What the task asks: Beginning at the line that contains "F59W, with no" and finishing at the line that contains "N58E near target P100, I101 and I103.", output the data below exactly. Include both end lines and no pictures.

Extracted material:
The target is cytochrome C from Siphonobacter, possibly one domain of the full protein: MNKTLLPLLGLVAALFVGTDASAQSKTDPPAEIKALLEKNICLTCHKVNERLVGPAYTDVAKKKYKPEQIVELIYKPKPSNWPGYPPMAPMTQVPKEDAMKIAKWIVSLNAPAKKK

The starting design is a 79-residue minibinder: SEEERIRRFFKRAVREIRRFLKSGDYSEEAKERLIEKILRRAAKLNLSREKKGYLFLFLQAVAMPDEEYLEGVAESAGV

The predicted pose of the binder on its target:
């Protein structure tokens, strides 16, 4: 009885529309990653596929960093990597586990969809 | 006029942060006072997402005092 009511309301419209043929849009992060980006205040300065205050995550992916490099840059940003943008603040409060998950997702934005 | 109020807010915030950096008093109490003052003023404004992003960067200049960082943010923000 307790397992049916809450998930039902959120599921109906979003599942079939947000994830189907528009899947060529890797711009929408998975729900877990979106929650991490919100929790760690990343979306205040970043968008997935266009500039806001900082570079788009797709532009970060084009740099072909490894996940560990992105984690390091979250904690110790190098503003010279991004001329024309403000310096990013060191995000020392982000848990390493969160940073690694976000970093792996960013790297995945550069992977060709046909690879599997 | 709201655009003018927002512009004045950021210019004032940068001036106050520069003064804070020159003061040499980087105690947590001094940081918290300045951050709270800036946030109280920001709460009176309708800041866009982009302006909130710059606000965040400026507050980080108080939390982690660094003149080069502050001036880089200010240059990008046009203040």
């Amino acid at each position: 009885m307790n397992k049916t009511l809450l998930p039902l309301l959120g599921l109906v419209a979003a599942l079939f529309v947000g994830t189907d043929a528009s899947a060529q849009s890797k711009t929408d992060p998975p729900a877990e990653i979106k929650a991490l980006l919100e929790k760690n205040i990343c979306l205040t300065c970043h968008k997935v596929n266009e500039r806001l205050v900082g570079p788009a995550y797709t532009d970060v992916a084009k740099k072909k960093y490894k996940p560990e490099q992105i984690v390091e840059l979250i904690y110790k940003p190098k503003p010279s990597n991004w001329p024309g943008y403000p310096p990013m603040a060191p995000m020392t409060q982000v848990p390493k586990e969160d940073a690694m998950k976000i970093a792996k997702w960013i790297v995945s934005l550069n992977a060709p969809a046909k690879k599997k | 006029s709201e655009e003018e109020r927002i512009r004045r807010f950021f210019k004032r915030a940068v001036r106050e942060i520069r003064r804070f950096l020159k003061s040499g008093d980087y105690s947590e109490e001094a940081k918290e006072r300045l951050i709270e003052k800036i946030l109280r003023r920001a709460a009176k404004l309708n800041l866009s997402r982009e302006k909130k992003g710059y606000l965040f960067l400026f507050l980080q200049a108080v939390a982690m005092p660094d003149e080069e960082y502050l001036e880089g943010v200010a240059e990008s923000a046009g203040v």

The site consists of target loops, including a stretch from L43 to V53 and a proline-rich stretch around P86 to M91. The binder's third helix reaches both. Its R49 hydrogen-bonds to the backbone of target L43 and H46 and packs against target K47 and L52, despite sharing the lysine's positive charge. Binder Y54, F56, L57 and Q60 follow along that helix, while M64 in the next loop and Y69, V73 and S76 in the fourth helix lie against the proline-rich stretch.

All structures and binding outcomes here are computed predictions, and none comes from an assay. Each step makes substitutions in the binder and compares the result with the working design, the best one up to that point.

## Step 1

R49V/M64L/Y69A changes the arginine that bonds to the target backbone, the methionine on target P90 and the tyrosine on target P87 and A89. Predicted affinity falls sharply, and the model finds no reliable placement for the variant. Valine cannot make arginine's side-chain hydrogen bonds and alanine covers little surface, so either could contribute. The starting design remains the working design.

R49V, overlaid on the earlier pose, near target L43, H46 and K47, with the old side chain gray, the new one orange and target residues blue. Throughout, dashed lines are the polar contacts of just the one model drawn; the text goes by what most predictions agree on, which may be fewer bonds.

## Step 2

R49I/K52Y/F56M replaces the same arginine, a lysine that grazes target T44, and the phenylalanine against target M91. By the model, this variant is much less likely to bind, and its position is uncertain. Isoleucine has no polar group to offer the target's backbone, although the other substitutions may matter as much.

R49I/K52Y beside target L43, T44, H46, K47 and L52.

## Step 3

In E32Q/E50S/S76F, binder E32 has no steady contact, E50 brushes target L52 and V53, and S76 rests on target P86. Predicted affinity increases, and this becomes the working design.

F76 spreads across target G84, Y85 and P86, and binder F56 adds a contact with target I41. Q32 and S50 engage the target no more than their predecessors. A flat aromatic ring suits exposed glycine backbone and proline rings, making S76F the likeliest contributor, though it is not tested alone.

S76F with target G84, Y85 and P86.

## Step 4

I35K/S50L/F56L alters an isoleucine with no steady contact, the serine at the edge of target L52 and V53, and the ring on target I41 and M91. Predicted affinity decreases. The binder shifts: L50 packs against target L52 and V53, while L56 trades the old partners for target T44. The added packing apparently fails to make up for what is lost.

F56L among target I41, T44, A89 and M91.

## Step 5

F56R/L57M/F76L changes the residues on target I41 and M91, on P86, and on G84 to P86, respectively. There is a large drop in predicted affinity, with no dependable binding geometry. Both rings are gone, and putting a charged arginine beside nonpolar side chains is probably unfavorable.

* * *

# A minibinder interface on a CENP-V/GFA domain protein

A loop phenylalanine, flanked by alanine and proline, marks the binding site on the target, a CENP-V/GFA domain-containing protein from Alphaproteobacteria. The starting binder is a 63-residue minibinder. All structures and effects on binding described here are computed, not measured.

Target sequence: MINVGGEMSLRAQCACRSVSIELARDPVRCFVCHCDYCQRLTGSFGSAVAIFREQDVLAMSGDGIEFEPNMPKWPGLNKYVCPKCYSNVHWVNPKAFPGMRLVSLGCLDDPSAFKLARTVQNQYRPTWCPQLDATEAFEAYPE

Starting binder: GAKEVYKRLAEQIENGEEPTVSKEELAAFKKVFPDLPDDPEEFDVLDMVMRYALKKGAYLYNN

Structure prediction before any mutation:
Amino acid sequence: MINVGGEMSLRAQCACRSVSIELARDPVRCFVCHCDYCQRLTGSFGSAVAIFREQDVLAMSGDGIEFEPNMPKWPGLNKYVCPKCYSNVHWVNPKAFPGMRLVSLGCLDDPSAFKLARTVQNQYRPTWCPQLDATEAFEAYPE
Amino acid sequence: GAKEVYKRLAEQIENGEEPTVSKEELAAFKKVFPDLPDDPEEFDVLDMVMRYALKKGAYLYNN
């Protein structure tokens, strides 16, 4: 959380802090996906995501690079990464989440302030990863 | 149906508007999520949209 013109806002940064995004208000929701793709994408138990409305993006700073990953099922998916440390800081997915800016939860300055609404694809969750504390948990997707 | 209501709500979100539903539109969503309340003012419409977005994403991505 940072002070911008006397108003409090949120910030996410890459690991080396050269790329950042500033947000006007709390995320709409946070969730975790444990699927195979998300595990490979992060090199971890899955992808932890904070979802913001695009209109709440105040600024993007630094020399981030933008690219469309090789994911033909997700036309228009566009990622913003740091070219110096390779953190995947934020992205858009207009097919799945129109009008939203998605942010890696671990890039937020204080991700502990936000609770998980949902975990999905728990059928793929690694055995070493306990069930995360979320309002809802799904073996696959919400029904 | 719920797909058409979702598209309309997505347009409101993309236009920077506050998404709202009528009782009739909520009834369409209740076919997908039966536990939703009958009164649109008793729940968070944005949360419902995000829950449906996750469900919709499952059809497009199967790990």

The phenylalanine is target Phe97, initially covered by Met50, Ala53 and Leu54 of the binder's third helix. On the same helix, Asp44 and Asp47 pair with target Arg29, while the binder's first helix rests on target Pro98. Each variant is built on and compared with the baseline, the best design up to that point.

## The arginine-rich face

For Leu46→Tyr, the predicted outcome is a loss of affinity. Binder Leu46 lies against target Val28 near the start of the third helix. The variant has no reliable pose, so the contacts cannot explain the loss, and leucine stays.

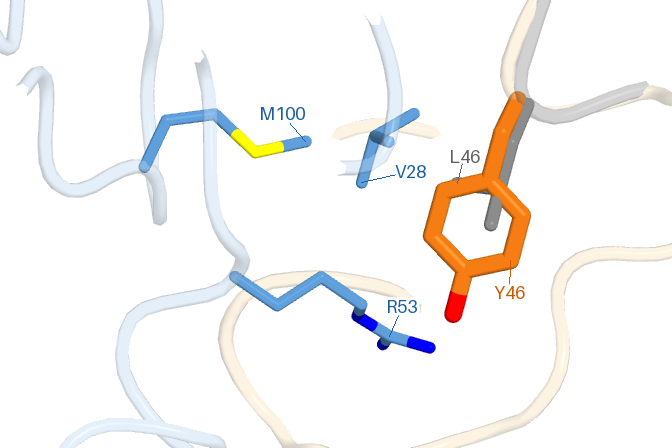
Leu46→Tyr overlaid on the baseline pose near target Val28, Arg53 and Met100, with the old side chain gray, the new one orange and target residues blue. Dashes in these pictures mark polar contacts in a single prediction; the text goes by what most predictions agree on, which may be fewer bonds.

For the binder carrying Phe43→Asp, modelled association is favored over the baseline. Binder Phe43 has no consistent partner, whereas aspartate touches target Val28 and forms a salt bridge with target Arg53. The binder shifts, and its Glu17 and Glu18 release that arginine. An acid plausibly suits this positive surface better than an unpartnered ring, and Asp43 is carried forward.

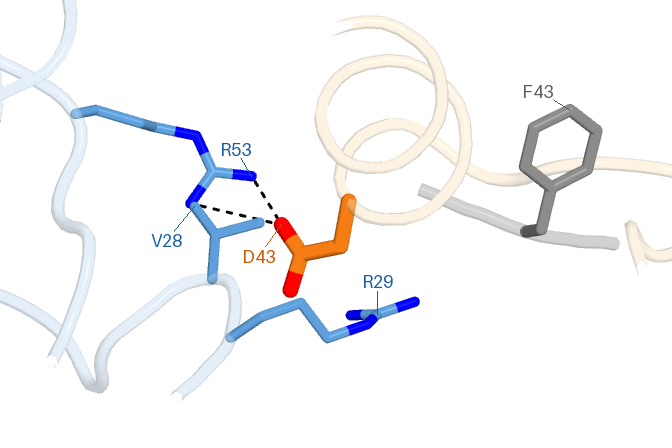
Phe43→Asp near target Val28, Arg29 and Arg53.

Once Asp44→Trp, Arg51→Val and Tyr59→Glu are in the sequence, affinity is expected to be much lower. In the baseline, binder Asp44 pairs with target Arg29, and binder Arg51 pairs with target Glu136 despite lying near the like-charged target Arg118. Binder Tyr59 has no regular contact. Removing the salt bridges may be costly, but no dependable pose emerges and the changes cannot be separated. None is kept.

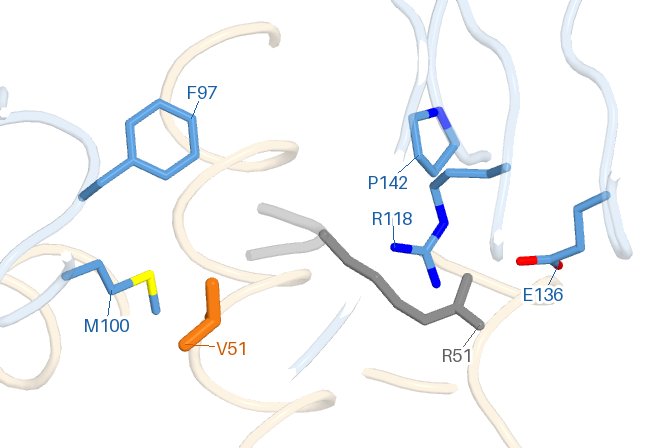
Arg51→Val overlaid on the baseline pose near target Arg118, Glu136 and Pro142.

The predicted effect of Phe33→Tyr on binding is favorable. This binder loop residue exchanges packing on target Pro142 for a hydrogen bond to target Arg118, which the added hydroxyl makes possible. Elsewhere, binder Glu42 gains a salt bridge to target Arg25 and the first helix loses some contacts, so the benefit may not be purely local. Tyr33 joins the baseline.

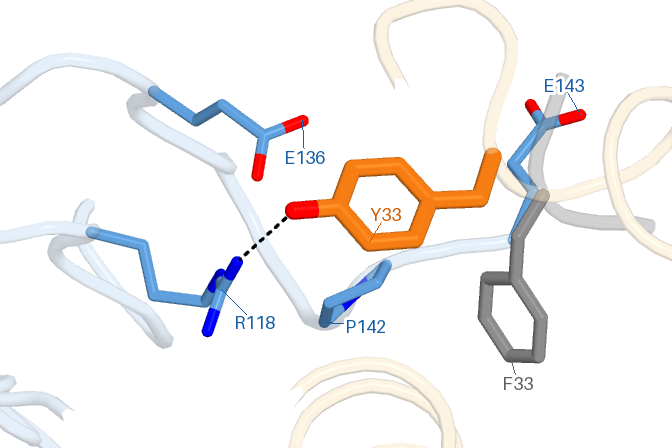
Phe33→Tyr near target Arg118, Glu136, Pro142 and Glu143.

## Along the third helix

---

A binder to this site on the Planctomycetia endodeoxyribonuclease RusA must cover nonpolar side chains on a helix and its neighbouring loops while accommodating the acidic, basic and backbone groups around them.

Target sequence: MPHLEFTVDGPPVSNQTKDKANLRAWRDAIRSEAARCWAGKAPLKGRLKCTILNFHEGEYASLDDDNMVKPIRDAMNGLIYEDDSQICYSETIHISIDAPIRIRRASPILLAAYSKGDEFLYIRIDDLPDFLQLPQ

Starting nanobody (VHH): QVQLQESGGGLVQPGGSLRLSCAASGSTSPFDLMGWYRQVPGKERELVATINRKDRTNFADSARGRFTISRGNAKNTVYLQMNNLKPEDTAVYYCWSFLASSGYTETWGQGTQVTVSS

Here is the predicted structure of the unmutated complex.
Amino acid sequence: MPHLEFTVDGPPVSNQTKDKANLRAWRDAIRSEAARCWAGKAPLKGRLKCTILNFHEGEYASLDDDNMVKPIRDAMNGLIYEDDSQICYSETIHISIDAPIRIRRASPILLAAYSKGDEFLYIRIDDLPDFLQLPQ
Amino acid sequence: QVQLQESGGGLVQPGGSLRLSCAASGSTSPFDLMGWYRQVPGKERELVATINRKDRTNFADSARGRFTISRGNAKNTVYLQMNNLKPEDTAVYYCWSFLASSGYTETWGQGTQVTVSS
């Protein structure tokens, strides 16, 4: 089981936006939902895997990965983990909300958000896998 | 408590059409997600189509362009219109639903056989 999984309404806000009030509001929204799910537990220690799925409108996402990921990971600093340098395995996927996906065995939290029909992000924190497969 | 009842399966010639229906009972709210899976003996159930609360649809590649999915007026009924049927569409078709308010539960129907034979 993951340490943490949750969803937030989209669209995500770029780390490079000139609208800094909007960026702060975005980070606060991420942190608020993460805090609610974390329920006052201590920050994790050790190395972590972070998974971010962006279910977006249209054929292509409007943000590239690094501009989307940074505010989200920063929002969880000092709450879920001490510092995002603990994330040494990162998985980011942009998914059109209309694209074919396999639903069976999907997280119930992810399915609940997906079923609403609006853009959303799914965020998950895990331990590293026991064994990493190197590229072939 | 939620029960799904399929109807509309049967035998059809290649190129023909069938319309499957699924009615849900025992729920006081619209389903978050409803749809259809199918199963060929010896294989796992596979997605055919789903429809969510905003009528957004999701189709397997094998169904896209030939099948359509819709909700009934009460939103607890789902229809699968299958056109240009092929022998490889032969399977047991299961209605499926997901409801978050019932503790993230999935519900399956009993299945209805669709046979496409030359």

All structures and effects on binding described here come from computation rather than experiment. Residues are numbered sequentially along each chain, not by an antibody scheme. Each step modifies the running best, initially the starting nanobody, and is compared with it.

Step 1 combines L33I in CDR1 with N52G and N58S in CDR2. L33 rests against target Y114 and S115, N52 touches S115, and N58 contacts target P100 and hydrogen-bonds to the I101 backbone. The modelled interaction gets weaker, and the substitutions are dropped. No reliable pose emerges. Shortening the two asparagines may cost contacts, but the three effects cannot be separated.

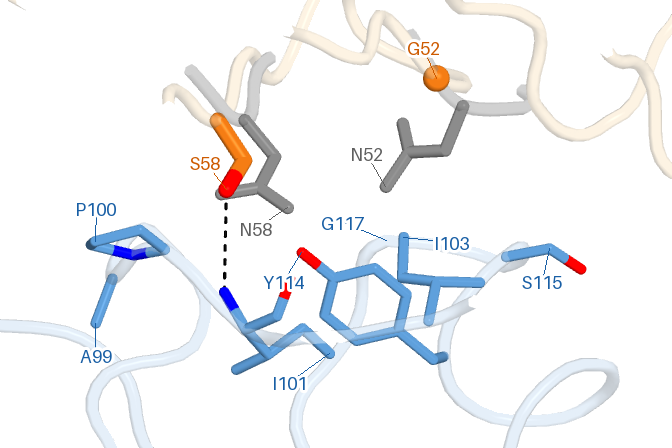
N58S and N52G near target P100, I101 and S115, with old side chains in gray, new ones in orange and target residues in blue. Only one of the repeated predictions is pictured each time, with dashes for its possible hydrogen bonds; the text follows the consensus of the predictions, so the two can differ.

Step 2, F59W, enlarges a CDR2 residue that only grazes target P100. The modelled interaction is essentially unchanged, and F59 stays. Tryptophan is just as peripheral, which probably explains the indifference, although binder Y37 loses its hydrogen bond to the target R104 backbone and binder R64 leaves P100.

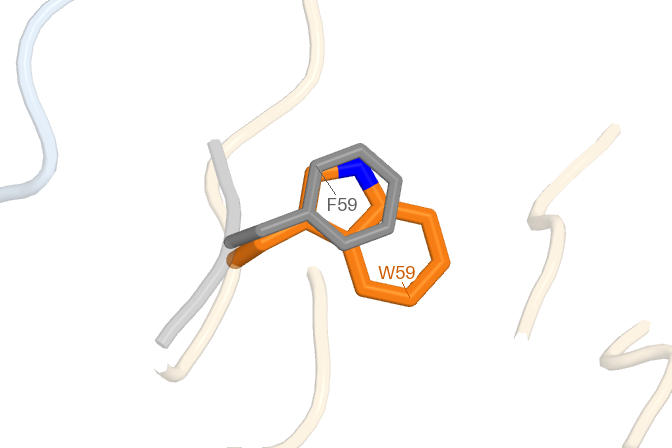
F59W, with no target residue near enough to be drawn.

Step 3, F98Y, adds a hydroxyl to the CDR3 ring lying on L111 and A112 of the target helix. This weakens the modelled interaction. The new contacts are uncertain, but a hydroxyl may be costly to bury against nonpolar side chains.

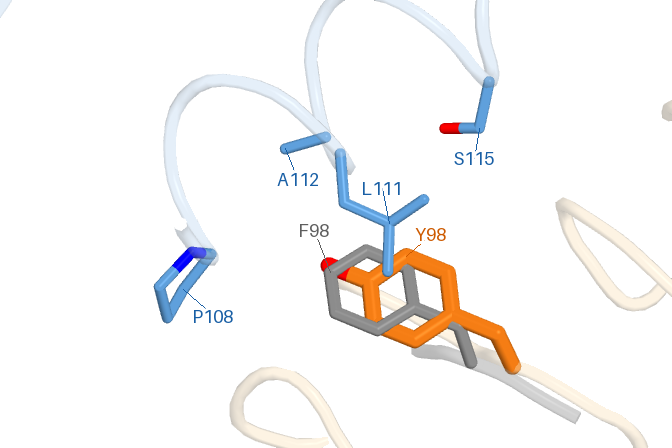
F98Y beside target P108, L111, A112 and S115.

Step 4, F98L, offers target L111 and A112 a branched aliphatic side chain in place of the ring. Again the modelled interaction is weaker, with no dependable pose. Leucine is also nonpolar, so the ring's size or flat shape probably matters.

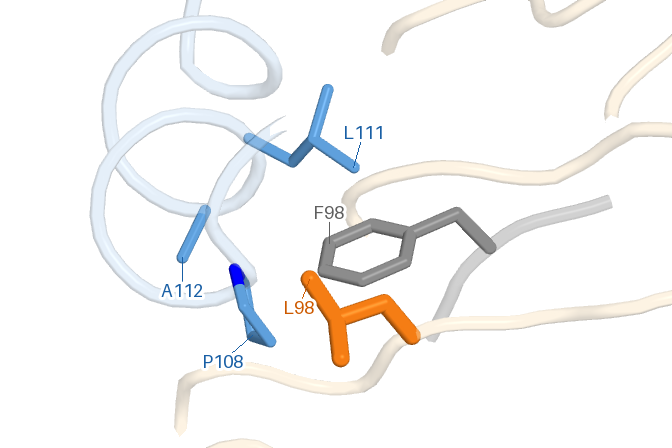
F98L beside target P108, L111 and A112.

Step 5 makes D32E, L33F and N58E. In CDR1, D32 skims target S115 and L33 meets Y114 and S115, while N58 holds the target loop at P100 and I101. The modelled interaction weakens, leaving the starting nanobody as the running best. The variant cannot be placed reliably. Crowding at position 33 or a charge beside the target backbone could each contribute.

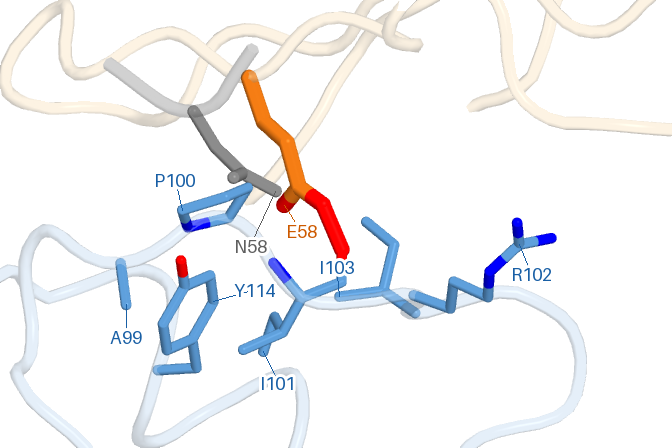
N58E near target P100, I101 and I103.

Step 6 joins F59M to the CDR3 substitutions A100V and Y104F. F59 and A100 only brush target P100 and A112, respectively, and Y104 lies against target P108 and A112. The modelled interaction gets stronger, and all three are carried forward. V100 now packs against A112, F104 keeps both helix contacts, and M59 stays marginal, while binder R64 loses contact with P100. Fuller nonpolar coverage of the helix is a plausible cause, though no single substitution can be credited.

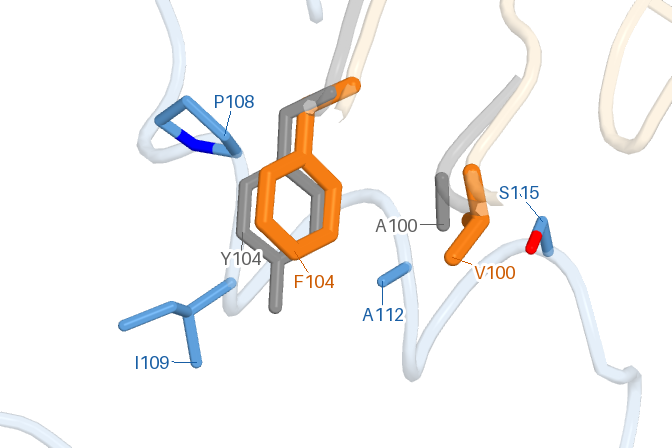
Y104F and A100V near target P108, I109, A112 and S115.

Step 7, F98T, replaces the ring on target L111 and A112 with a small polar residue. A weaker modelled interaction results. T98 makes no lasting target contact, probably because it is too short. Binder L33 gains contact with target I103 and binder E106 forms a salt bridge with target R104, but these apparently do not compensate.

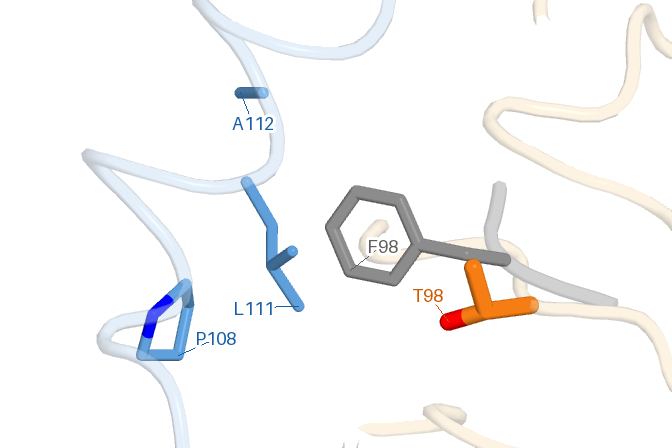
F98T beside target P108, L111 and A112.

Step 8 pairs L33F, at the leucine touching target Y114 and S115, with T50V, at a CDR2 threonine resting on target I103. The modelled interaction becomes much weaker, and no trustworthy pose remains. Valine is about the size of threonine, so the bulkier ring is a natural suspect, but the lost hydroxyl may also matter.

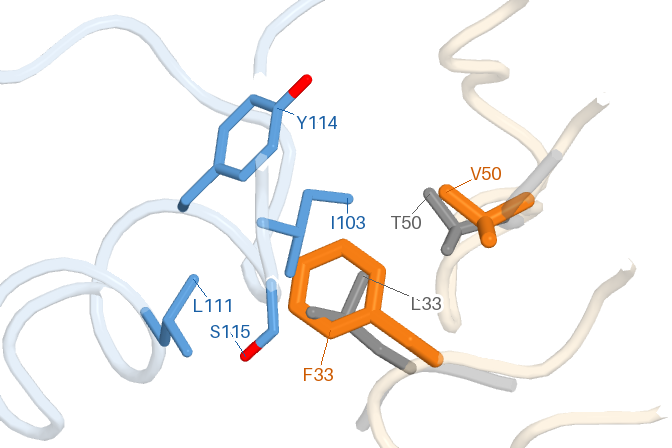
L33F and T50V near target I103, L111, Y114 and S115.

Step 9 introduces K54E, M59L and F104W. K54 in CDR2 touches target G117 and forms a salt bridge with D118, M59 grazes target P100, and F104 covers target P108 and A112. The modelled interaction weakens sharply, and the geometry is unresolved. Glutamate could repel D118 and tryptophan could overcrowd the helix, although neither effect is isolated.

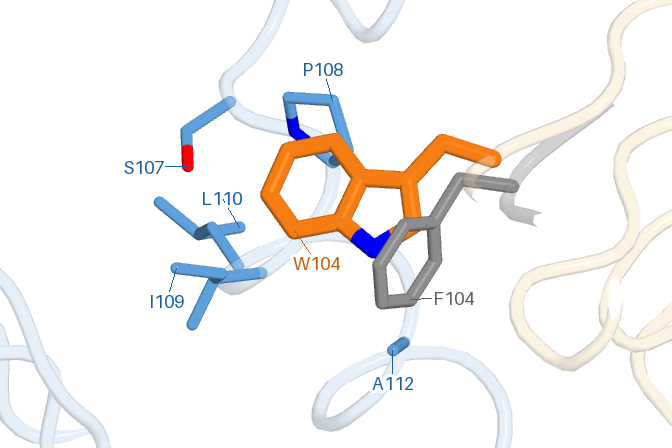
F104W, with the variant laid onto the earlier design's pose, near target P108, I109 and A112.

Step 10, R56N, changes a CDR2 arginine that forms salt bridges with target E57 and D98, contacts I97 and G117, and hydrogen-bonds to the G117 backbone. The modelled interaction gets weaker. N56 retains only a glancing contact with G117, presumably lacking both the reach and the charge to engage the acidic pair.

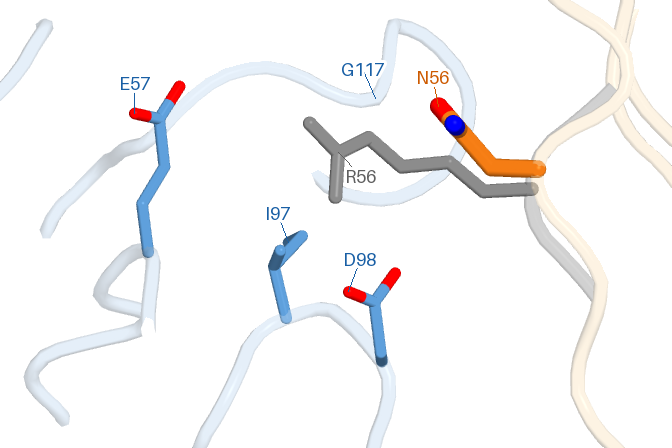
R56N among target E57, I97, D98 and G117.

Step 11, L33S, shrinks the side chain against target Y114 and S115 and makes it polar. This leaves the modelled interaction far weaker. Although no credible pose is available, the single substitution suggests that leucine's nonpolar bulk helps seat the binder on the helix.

Your solution:
F59W, with no target residue near enough to be drawn.

Step 3, F98Y, adds a hydroxyl to the CDR3 ring lying on L111 and A112 of the target helix. This weakens the modelled interaction. The new contacts are uncertain, but a hydroxyl may be costly to bury against nonpolar side chains.

F98Y beside target P108, L111, A112 and S115.

Step 4, F98L, offers target L111 and A112 a branched aliphatic side chain in place of the ring. Again the modelled interaction is weaker, with no dependable pose. Leucine is also nonpolar, so the ring's size or flat shape probably matters.

F98L beside target P108, L111 and A112.

Step 5 makes D32E, L33F and N58E. In CDR1, D32 skims target S115 and L33 meets Y114 and S115, while N58 holds the target loop at P100 and I101. The modelled interaction weakens, leaving the starting nanobody as the running best. The variant cannot be placed reliably. Crowding at position 33 or a charge beside the target backbone could each contribute.

N58E near target P100, I101 and I103.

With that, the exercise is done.